As a radical young lawyer, Siles Zuazo in 1942 founded Bolivia's Revolutionary Nationalist Movement (MNR), a party which has dominated Bolivian politics ever since. The son of a former president, he became MP for La Paz from 1943 to 1946, then lived in exile in Argentina and Chile from 1946 to 1951 before returning to stand as a vice-presidential candidate in 1951. He went on to become one of the three leaders of the Bolivian revolution of 1952, one of Latin America's most radical political upheavals of the century.

Following a brief and successful uprising led by militant, dynamite-lobbing tin-miners, the revolutionary government nationalised the country's mines, distributed land and voting rights to its Indian majority and briefly abolished the army. In doing so, the new government, in which Siles Zuazo was vice-president, broke with the country's feudal past, but failed to create lasting political or economic stability.

In 1956, Siles Zuazo was elected president with a record 82 per cent of the vote, but he was unfortunate enough to take office as an economic crisis struck the country, prompted by a crash in the price of the country's all-important tin exports. From 1956 to 1960 he was effectively in charge of reversing many of the measures introduced by the revolution as he pushed through an IMF austerity programme in the face of rising trade-union opposition. He even rebuilt the army, unwittingly preparing the way for his later years in political exile.

During this period, Siles Zuazo formally renounced violence as a means of solving the political crisis, resorting at one point to the Gandhi- esque tactic of going on hunger strike (always a favourite with Bolivian politicians) to protest at the trade union's opposition to his government. He also resorted to more conventional tactics, proving adept at fomenting divisions within the labour movement of his own party, consolidating his position by playing factions off each other.

By so doing he helped divide his own party, and was expelled in 1964 after calling on the military to replace his arch-rival (and erstwhile co-revolutionary) Victor Paz Estenssoro, when Paz attempted to extend his term in office. Following the military coup which overthrew Paz, Siles Zuazo spent many years in exile in Uruguay (where he had been ambassador from 1960 to 1963), Argentina and Chile, as Bolivia entered 18 years of often bloody military rule. During that time, he rued the debacle of his first government, and moved politically to the left, as the MNR adopted a more right-wing stance.

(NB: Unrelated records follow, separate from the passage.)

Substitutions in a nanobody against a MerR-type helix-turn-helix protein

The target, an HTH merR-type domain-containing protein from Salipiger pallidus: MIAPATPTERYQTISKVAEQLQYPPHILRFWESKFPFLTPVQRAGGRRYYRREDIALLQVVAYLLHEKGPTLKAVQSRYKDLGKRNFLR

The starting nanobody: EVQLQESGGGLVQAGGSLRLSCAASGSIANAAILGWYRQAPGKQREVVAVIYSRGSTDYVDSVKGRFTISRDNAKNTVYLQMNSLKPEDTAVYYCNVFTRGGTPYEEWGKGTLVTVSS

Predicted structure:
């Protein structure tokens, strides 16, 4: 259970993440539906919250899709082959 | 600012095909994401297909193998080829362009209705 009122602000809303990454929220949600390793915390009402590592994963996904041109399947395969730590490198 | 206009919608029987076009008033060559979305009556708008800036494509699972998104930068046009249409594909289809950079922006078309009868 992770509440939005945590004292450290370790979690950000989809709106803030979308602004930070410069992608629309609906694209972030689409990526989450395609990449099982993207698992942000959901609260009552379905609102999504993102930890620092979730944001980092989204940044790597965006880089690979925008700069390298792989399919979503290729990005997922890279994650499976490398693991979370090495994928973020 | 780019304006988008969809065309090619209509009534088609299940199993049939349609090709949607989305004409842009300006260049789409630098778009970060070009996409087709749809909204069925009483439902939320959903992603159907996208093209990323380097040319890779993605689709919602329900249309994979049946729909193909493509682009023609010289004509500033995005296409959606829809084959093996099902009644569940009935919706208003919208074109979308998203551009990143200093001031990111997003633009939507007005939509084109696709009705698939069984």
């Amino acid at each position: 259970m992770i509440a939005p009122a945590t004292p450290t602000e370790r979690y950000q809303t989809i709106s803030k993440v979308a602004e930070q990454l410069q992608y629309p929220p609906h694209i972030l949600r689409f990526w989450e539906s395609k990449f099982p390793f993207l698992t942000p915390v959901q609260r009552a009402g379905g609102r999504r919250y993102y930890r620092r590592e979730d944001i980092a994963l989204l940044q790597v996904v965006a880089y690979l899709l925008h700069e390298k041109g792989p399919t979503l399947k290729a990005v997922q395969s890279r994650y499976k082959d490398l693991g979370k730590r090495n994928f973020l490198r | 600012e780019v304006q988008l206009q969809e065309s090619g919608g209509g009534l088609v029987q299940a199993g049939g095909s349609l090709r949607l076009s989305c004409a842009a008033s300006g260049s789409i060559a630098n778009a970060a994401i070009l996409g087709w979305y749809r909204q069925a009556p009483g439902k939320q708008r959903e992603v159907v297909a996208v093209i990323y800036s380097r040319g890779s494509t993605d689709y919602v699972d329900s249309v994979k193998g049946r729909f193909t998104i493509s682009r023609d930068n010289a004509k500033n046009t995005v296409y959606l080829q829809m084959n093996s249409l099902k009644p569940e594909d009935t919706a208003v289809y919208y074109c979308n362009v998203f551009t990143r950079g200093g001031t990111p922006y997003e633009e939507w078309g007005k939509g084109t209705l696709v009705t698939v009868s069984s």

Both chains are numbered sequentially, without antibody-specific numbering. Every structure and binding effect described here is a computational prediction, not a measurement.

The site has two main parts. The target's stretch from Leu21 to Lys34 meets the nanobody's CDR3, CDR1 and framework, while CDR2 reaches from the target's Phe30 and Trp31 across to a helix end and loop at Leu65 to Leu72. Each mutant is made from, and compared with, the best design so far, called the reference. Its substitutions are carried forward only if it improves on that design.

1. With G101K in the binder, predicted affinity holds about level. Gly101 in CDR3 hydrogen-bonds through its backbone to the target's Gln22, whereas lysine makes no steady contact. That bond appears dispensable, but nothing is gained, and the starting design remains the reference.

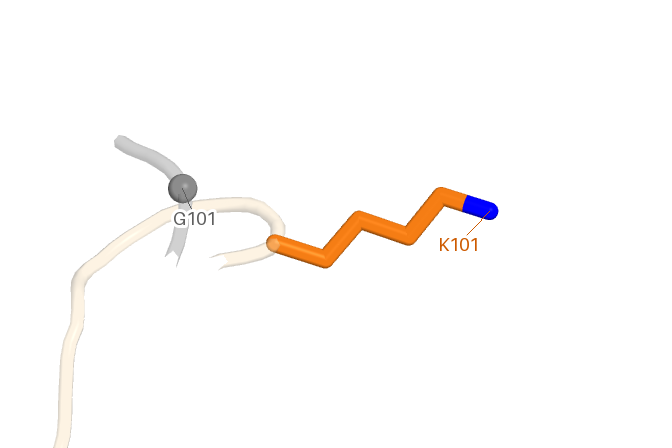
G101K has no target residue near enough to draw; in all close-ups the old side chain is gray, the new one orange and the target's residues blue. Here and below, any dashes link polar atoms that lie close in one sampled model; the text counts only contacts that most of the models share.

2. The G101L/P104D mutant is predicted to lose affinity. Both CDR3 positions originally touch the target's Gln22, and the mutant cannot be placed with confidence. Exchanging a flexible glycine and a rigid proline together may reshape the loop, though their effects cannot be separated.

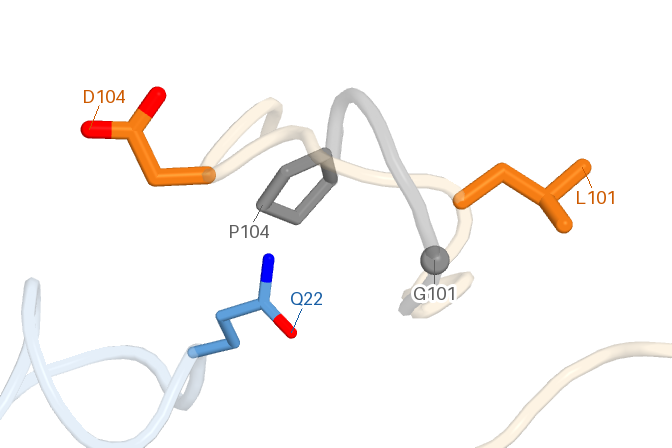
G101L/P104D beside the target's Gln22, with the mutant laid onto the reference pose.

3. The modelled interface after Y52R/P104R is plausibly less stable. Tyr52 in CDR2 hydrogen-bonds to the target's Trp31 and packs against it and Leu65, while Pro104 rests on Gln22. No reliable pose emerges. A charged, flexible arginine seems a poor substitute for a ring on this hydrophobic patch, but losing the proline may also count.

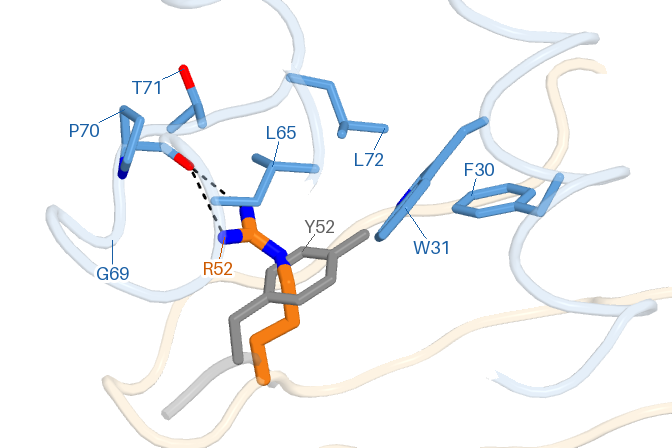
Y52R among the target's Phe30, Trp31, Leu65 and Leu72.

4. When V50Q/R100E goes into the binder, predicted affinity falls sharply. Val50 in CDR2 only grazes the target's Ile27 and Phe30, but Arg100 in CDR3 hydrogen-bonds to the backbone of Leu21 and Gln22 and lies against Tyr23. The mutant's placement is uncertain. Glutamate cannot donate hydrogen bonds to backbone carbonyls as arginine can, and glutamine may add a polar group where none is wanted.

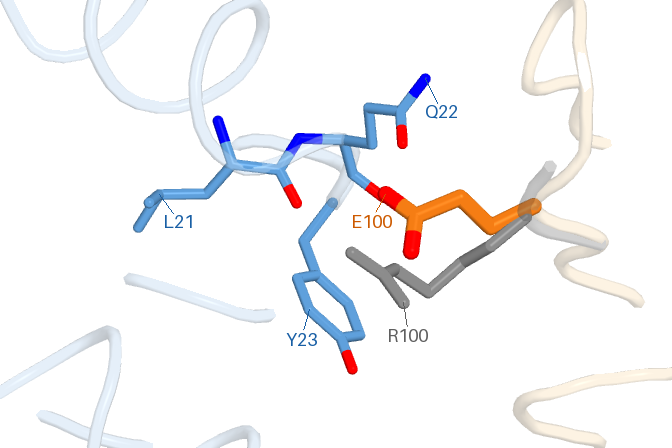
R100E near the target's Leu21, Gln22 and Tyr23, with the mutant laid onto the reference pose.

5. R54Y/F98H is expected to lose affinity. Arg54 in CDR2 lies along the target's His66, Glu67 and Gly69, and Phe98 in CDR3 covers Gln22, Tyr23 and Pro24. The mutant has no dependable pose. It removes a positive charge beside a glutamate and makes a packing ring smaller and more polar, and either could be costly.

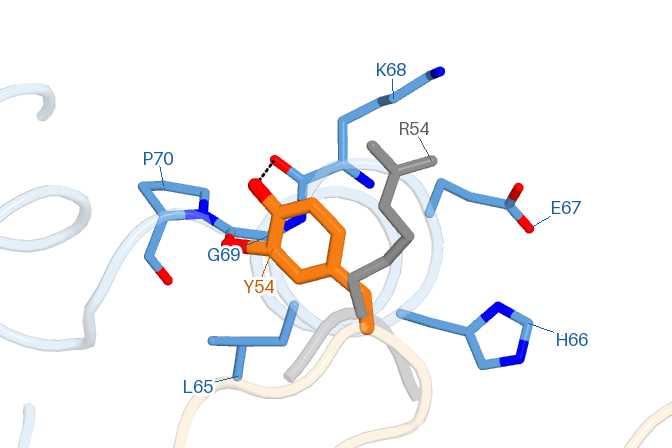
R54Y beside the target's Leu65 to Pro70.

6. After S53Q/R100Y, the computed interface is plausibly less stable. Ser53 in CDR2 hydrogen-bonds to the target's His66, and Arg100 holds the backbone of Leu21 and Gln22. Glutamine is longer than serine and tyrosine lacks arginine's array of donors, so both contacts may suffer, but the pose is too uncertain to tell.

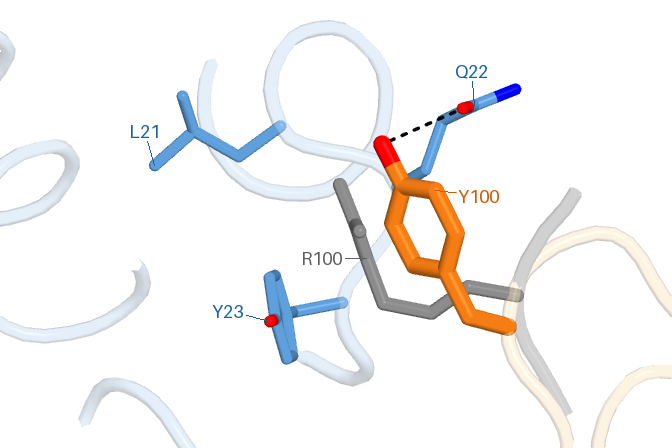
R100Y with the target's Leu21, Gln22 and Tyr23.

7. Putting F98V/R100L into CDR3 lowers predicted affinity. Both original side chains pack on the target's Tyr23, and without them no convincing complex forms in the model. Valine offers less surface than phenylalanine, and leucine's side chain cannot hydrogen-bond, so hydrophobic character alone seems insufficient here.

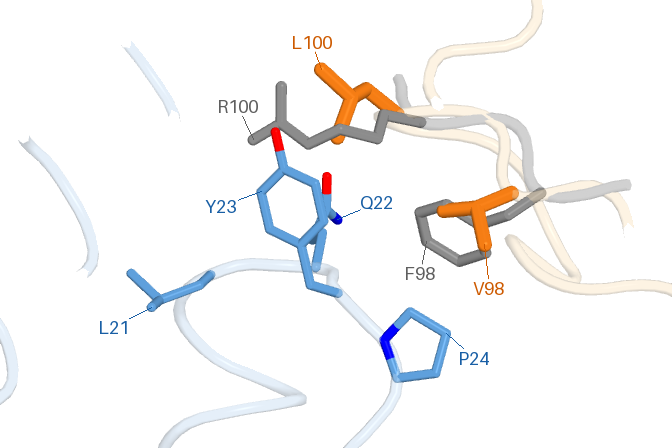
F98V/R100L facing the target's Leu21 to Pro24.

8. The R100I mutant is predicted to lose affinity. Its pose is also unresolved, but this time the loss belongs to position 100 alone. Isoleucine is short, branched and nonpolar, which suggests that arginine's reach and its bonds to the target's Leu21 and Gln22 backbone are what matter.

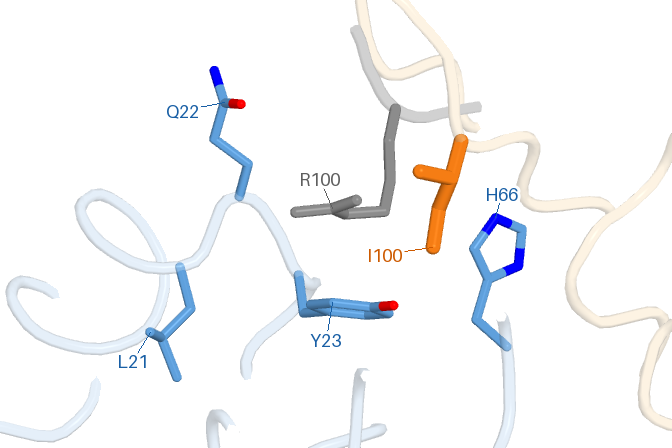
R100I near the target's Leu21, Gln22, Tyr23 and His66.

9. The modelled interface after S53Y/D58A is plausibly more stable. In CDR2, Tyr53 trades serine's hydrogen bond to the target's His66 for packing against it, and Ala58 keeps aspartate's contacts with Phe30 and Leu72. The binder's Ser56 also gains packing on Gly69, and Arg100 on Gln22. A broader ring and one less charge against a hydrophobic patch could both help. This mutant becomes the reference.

In 1978 Siles Zuazo came back to Bolivia. He returned to the presidency as the leader of a left splinter party, the MNRI, and began his second period of office in 1982, when international pressure forced the Bolivian military to recognise his victory in three successive elections from 1978 to 1980.

Unfortunately his second term, like his first, was dogged by economic crisis. He inherited a virtually bankrupt state, while 1982 marked the beginning of Latin America's debt crisis, as high international interest rates on its foreign debt and low market prices for its exports drove the region into a recession. Even nature was against him, as severe flooding in 1983 crippled agriculture.

Siles Zuazo resisted pressure for a severe austerity programme, instead opting for a series of ineffectual economic packages which only worsened the crisis. He also refused to use political repression to curb rising trade-union protest.

By 1985, hyper-inflation had reached Weimar Republic levels of 20,000 per cent, and the government was paralysed. Siles Zuazo was forced to acquiesce in the so-called "church coup", when Bolivia's bishops proposed cutting short his term by a year. His party, the MNRI, was destroyed in the polls and was left with just eight seats in Congress.

Siles Zuazo returned to the political wilderness, to be replaced by his old rival, Victor Paz Estenssoro, at the head of a new and fiercely right- wing MNR government. Paz, then aged 77, promptly put in place the severe austerity programme that Siles Zuazo had refused to implement. Brooding on his second failure in office, Siles Zuazo went into self-imposed exile in Uruguay, where he died following a long illness.

Hernn Siles Zuazo, politician: born La Paz, Bolivia 21 March 1914; married (three children); died Montevideo, Uruguay 6 August 1996.